Maxell piensa lo mismo que yo: Chrix morirá. Lo que me lleva a meditar que seguiremos igual: la comida terminara y no tendremos otra escapatoria. Es retorcido y egoísta que me preocupe más eso que la vida de Chrix, pero en circunstancias como estas, en lo único que se puede pensar es en sobrevivir.

Maxell y yo tomamos el turno completo para vigilar la escotilla 2. Magda nos trae a eso de las tres de la tarde dos latas de frijoles y una botella de agua para cada una. En el transcurso del día no sucede nada fuera de lugar, nos limitamos a hablar brevemente sobre trivialidades y la mayor parte del tiempo ha permanecer en la misma posición como estatuas por horas.

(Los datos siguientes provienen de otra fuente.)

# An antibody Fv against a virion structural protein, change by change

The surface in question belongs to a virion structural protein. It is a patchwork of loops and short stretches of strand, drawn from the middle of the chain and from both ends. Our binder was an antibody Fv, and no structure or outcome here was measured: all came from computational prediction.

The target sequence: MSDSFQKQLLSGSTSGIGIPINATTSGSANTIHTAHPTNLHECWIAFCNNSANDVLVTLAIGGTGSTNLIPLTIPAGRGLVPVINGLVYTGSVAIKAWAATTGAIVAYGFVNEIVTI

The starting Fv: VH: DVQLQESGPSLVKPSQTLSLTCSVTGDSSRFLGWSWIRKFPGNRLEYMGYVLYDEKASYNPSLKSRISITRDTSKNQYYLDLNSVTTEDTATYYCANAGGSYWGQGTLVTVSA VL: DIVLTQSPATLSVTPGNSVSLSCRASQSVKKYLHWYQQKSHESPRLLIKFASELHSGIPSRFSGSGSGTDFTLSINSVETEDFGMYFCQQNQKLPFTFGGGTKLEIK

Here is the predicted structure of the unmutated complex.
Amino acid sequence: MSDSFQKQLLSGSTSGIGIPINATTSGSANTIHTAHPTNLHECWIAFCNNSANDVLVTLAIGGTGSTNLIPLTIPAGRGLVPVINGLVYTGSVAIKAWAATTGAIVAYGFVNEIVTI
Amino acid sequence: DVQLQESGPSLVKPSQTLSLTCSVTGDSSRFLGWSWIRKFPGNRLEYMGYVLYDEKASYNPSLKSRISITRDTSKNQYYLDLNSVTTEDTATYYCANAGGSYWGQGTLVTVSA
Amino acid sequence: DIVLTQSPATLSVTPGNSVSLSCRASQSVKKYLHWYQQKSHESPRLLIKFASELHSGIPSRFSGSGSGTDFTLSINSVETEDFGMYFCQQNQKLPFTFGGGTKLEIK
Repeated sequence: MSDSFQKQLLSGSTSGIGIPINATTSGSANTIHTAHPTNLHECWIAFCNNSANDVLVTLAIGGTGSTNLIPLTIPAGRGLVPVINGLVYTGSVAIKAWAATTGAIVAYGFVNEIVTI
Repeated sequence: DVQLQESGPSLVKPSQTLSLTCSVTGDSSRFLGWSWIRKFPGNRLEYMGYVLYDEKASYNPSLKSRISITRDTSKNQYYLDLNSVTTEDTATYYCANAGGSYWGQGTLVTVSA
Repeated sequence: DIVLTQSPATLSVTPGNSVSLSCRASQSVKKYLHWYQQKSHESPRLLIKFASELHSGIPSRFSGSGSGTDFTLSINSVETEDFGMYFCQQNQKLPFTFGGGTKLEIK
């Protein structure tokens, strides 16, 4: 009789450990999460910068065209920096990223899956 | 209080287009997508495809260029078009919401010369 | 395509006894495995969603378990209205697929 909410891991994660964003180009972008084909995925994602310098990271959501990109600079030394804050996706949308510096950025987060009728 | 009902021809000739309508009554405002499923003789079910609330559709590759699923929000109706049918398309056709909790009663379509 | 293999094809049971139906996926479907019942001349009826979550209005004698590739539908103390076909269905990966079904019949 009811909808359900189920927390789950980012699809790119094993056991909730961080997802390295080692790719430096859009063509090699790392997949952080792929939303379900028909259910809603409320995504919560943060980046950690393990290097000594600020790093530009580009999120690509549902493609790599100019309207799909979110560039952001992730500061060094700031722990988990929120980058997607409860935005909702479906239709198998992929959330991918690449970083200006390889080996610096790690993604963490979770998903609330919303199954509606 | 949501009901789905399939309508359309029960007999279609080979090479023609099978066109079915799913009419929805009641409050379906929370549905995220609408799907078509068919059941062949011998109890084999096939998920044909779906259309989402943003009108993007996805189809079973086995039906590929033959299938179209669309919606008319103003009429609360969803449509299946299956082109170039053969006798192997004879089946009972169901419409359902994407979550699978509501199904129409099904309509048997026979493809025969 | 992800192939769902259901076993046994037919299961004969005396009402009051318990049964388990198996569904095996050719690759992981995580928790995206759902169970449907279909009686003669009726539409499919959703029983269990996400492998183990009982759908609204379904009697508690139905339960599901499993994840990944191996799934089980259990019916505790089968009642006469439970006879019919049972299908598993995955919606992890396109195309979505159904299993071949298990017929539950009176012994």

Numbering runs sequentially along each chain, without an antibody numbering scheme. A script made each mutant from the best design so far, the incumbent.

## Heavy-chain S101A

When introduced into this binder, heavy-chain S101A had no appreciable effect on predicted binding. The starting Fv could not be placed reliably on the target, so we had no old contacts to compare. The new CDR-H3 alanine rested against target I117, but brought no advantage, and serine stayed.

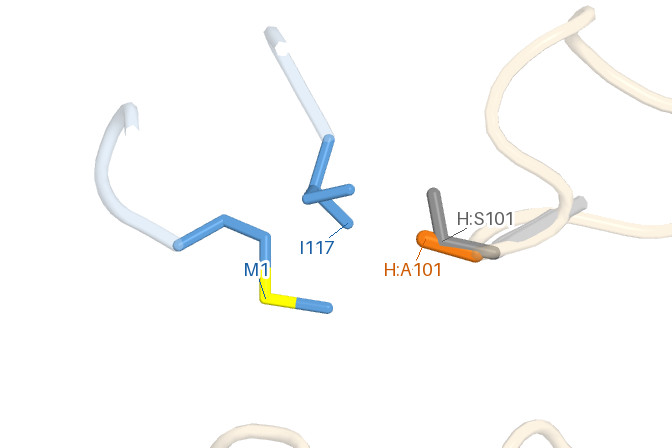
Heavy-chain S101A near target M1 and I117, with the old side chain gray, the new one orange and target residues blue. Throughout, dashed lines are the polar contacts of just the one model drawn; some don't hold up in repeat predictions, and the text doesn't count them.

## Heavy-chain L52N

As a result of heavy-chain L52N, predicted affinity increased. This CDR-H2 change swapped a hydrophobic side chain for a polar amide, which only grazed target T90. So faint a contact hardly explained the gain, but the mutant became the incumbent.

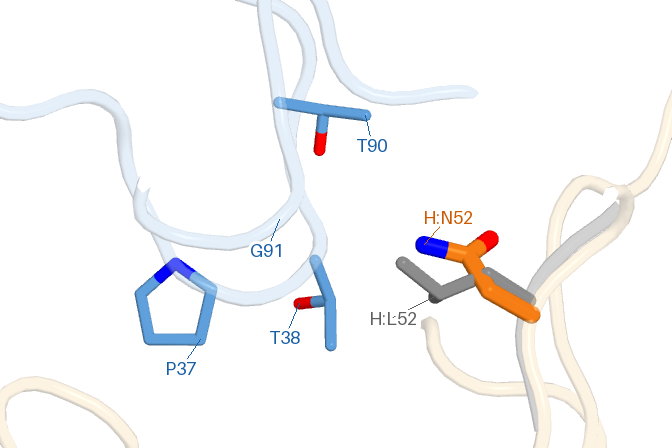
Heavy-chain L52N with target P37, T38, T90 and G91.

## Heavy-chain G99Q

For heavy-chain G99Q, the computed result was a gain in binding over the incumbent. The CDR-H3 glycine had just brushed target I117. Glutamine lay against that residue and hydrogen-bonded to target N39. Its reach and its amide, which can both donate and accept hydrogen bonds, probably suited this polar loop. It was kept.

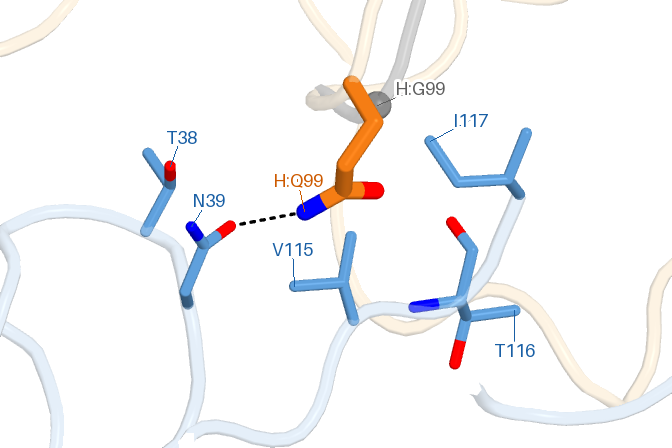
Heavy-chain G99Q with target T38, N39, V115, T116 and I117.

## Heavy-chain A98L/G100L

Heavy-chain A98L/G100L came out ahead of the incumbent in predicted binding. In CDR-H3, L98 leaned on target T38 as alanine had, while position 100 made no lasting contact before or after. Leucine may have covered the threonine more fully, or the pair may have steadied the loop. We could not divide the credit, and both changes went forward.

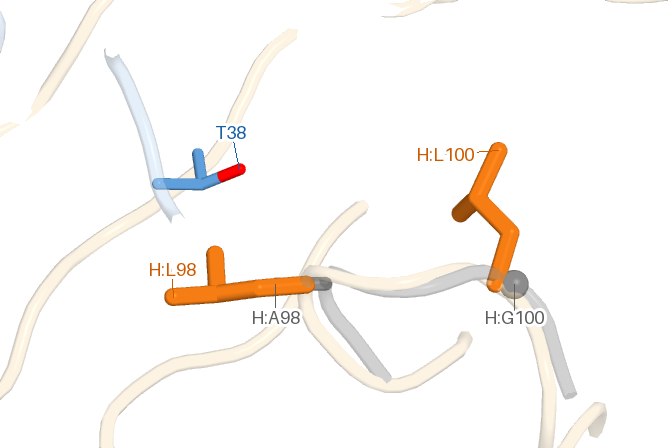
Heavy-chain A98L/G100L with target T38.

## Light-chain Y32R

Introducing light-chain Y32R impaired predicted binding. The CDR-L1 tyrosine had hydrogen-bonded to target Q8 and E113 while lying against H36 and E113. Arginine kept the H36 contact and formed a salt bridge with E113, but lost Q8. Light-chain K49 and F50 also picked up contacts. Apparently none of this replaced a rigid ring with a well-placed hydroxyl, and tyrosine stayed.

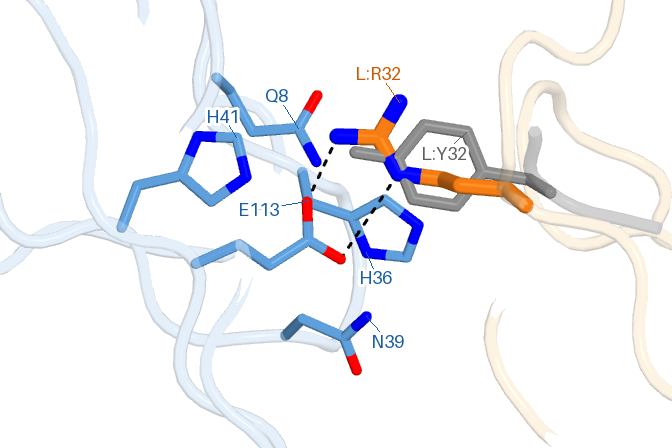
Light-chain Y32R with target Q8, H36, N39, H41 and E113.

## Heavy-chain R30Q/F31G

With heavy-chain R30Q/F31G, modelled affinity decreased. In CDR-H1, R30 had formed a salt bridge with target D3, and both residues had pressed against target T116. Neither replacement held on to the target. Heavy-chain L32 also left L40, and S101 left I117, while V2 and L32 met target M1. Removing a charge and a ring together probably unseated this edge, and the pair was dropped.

Cuando ha empezado a oscurecer, el Sr. Sterling sube por la escotilla y nos ofrece una taza de café.

—¿No ha llegado Chrix? —pregunta.

Las dos sacudimos la cabeza. Él ni siquiera parece un poco sorprendido o preocupado. Seguro que ya se lo veía venir.

—Le dije que tendría que volver antes de las nueve. Si no regresa...

«Démoslo por muerto», debería decir. Pero no lo dice. Al menos no en voz alta. Sonaría demasiado cruel.

—Pasadas las nueve, aseguramos la puerta —dice Maxell.

El Sr. Sterling permanece unos minutos con nosotras, observando de vez en cuando la puerta, por si es que Chrix entra por ella cargado la bolsa repleta de comida. Pero cuando se hace a la idea de que tal vez no regrese, baja los peldaños y nos grita antes de descender:

—¡Aseguren la puerta a las nueve!

Con o sin Chrix.

Nueve en punto. Es lo que anuncia la manecilla de mi reloj de mano. Maxell también lo ha visto en el suyo.

—Esperemos cinco minutos —propone.

Me entretengo esos cinco minutos jugando con una pequeña piedra, lanzándola en el aire y tomándola de nuevo cuando baja. Los cinco minutos se vuelven diez, y después veinte. Maxell se levanta de la silla estirando los músculos agarrotados y se posa en la puerta.

—Cerrémosla ya. —Escucho claramente el chasquido de la cerradura—. No volverá.

Durante la cena, nadie pregunta por Chrix. Y cuando todos se van a sus catres y las velas son apagadas, de una lista mental donde aparecemos los diecinueve tacho el nombre de Chrix. Y me pregunto, antes de caer en el sueño, quien será el próximo.